### Task to carry out
Using the entries below, give the count of lines that hold "computed". Say nothing besides the number.

Stored data:

● ● ●

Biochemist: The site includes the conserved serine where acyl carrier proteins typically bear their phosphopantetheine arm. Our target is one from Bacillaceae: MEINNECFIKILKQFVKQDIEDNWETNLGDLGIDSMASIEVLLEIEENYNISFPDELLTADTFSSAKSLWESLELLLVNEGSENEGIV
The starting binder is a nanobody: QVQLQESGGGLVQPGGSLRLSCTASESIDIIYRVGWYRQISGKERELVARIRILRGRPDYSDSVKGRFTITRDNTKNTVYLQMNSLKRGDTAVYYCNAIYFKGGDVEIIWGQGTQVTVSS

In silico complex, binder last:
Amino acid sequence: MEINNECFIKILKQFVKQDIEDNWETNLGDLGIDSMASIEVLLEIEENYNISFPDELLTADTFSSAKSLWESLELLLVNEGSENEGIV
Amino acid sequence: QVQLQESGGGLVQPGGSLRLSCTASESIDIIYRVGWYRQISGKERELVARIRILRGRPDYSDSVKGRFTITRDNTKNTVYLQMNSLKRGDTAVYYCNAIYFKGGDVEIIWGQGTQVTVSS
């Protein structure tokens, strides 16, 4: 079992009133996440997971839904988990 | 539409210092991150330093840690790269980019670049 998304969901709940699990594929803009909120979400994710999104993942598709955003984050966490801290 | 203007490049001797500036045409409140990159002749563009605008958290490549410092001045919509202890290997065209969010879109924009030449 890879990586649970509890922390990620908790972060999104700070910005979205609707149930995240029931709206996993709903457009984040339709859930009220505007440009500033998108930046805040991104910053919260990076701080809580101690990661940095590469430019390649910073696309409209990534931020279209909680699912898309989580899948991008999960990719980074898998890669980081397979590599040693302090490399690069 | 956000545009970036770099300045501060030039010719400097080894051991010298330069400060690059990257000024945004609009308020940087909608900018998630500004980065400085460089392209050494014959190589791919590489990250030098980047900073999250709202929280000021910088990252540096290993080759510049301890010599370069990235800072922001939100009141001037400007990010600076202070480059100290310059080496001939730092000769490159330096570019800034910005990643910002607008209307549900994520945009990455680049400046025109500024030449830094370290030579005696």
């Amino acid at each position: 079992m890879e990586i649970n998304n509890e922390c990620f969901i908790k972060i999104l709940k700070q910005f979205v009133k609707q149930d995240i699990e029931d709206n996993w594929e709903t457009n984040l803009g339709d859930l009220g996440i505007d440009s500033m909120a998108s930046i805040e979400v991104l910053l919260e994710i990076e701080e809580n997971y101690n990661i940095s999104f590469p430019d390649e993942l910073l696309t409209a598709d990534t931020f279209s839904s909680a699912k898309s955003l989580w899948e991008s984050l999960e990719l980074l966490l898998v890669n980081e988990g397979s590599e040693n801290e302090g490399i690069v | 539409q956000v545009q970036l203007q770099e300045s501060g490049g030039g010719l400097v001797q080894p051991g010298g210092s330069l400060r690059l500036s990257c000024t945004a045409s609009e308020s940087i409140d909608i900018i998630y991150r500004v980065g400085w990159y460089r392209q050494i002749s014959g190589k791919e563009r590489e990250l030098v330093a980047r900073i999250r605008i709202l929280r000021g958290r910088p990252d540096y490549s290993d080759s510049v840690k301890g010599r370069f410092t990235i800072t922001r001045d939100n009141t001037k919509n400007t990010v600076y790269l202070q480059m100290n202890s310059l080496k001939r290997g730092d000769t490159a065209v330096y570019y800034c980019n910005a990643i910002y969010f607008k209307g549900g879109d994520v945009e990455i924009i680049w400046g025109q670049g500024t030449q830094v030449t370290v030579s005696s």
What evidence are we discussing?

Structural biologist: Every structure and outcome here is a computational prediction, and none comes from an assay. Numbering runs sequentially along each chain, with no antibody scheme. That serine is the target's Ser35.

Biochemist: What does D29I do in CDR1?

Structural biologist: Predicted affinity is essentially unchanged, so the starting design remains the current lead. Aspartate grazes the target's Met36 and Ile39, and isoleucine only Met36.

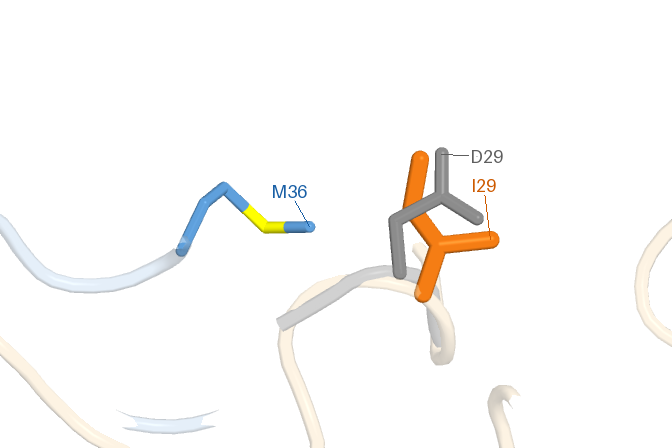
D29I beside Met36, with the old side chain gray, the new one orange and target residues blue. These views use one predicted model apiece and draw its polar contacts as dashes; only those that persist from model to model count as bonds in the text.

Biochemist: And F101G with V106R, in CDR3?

● ● ●

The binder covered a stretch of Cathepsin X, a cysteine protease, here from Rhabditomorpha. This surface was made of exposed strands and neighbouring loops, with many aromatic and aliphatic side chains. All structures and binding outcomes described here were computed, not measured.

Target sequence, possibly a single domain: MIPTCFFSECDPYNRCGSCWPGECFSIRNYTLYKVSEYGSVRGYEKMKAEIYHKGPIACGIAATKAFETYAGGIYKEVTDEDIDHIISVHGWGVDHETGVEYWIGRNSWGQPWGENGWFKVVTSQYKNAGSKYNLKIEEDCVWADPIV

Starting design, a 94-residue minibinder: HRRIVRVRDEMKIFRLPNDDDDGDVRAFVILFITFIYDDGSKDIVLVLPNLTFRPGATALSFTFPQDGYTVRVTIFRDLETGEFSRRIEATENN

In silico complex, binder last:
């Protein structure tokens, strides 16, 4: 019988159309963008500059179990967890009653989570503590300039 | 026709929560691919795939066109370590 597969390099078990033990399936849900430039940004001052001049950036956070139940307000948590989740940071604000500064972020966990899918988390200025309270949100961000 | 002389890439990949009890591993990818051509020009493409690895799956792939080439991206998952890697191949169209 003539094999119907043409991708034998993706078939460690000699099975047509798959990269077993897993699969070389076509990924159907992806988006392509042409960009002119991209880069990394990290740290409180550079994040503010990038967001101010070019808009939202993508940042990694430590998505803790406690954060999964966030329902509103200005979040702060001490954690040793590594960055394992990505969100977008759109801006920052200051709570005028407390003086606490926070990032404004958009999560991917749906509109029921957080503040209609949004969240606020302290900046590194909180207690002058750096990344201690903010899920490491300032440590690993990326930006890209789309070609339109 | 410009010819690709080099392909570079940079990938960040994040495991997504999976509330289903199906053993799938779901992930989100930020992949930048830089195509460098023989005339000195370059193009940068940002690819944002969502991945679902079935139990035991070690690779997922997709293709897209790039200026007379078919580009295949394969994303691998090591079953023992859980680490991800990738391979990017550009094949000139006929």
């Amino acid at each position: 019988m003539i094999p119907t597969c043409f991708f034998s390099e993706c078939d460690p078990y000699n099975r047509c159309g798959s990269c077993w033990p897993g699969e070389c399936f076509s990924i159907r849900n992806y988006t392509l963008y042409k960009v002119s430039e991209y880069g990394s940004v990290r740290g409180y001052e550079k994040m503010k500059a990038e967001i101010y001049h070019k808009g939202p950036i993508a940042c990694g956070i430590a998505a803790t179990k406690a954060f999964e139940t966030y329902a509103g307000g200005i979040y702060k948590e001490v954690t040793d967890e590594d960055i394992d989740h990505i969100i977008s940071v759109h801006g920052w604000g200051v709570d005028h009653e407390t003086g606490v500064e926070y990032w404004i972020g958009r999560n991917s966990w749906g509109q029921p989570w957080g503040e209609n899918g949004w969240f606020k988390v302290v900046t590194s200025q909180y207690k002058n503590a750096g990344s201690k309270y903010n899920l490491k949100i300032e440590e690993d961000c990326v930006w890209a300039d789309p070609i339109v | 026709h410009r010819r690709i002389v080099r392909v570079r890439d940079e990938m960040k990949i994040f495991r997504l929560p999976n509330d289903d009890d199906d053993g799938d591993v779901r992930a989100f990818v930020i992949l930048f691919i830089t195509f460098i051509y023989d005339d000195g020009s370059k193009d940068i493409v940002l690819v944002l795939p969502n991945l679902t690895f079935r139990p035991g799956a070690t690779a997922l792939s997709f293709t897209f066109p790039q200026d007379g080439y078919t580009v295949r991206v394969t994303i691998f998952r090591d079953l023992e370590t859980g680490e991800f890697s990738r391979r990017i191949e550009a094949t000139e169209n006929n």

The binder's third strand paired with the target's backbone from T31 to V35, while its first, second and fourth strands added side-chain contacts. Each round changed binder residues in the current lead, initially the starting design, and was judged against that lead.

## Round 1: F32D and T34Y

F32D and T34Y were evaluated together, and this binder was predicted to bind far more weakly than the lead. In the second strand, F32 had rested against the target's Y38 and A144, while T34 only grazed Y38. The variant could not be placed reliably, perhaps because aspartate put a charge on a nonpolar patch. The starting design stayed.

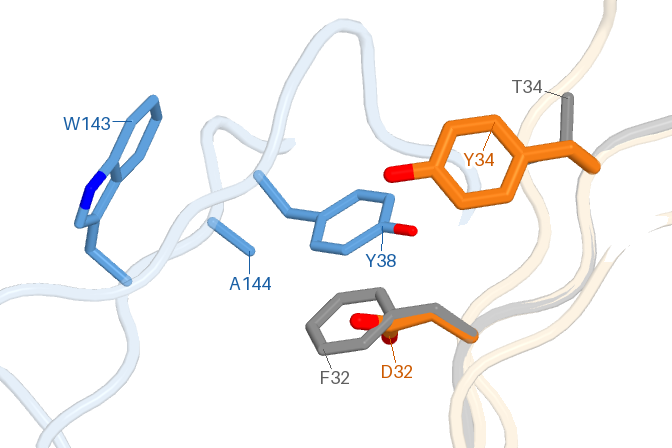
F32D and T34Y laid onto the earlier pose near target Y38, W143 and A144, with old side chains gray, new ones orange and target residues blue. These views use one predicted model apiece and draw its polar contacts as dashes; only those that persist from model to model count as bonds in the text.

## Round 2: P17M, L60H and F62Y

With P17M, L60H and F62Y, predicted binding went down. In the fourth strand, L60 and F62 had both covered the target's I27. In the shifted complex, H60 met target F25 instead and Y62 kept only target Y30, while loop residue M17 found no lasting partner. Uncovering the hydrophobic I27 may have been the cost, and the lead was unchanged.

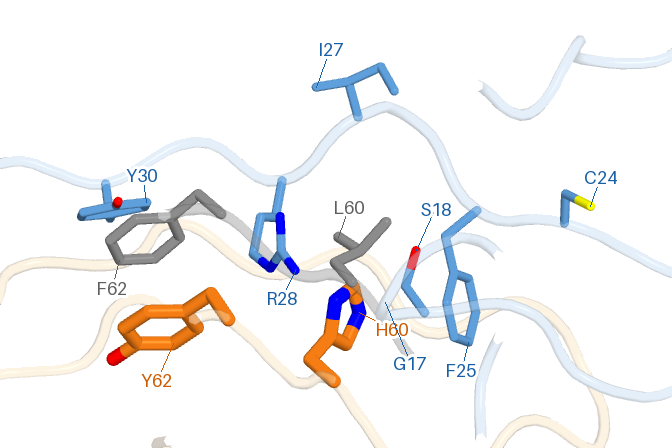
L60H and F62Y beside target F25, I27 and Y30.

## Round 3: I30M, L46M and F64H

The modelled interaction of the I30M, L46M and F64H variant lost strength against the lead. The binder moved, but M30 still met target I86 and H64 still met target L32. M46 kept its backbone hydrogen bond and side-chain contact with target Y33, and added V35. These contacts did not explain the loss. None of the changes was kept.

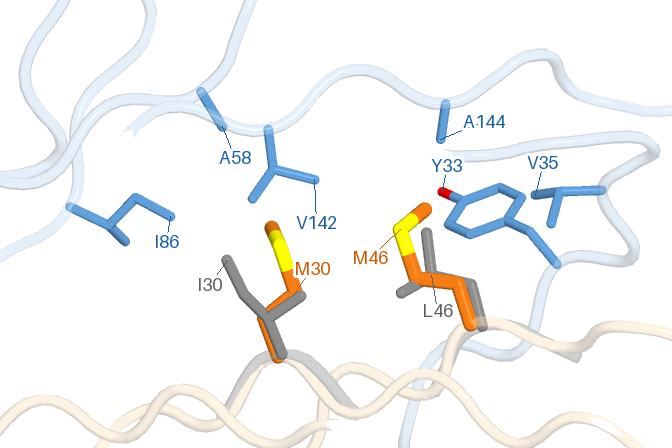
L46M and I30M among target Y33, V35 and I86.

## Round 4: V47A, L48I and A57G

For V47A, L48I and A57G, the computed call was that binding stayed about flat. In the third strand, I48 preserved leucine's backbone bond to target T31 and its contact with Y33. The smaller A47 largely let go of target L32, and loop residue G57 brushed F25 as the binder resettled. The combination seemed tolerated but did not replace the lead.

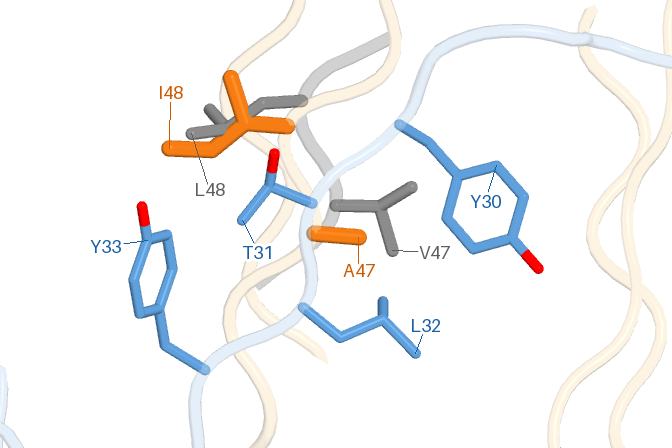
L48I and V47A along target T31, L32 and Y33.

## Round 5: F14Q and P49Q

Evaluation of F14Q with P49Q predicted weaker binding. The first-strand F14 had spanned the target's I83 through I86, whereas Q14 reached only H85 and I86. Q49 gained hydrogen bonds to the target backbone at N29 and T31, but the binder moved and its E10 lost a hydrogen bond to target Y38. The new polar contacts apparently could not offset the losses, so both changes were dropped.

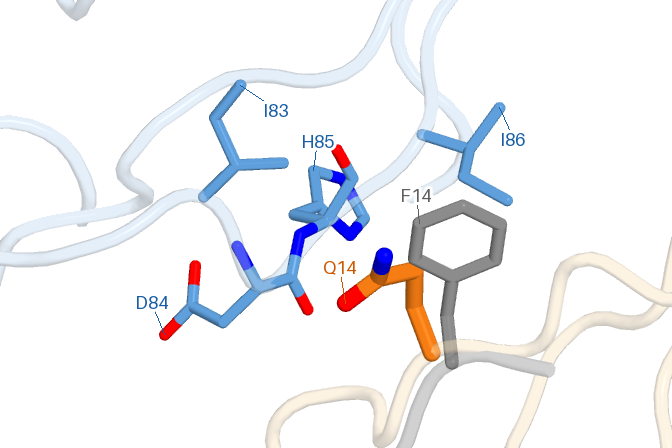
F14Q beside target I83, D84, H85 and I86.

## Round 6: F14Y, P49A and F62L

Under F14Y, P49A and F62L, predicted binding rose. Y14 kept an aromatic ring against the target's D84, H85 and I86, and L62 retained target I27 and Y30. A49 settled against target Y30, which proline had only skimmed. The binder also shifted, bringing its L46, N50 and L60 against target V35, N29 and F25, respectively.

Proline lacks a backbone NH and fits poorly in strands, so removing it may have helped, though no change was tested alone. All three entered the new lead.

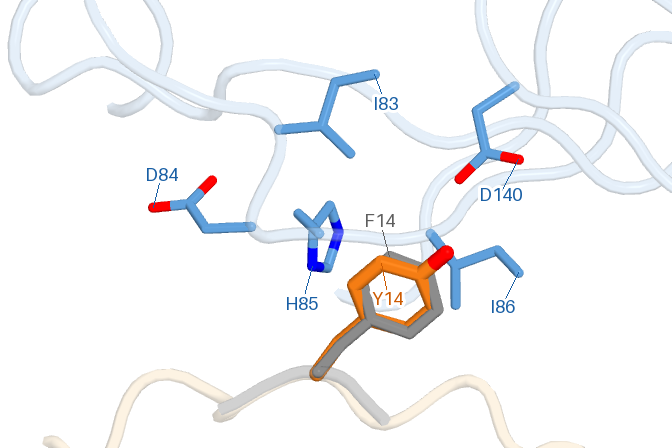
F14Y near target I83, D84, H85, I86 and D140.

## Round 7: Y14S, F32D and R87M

● ● ●

### Your solution
2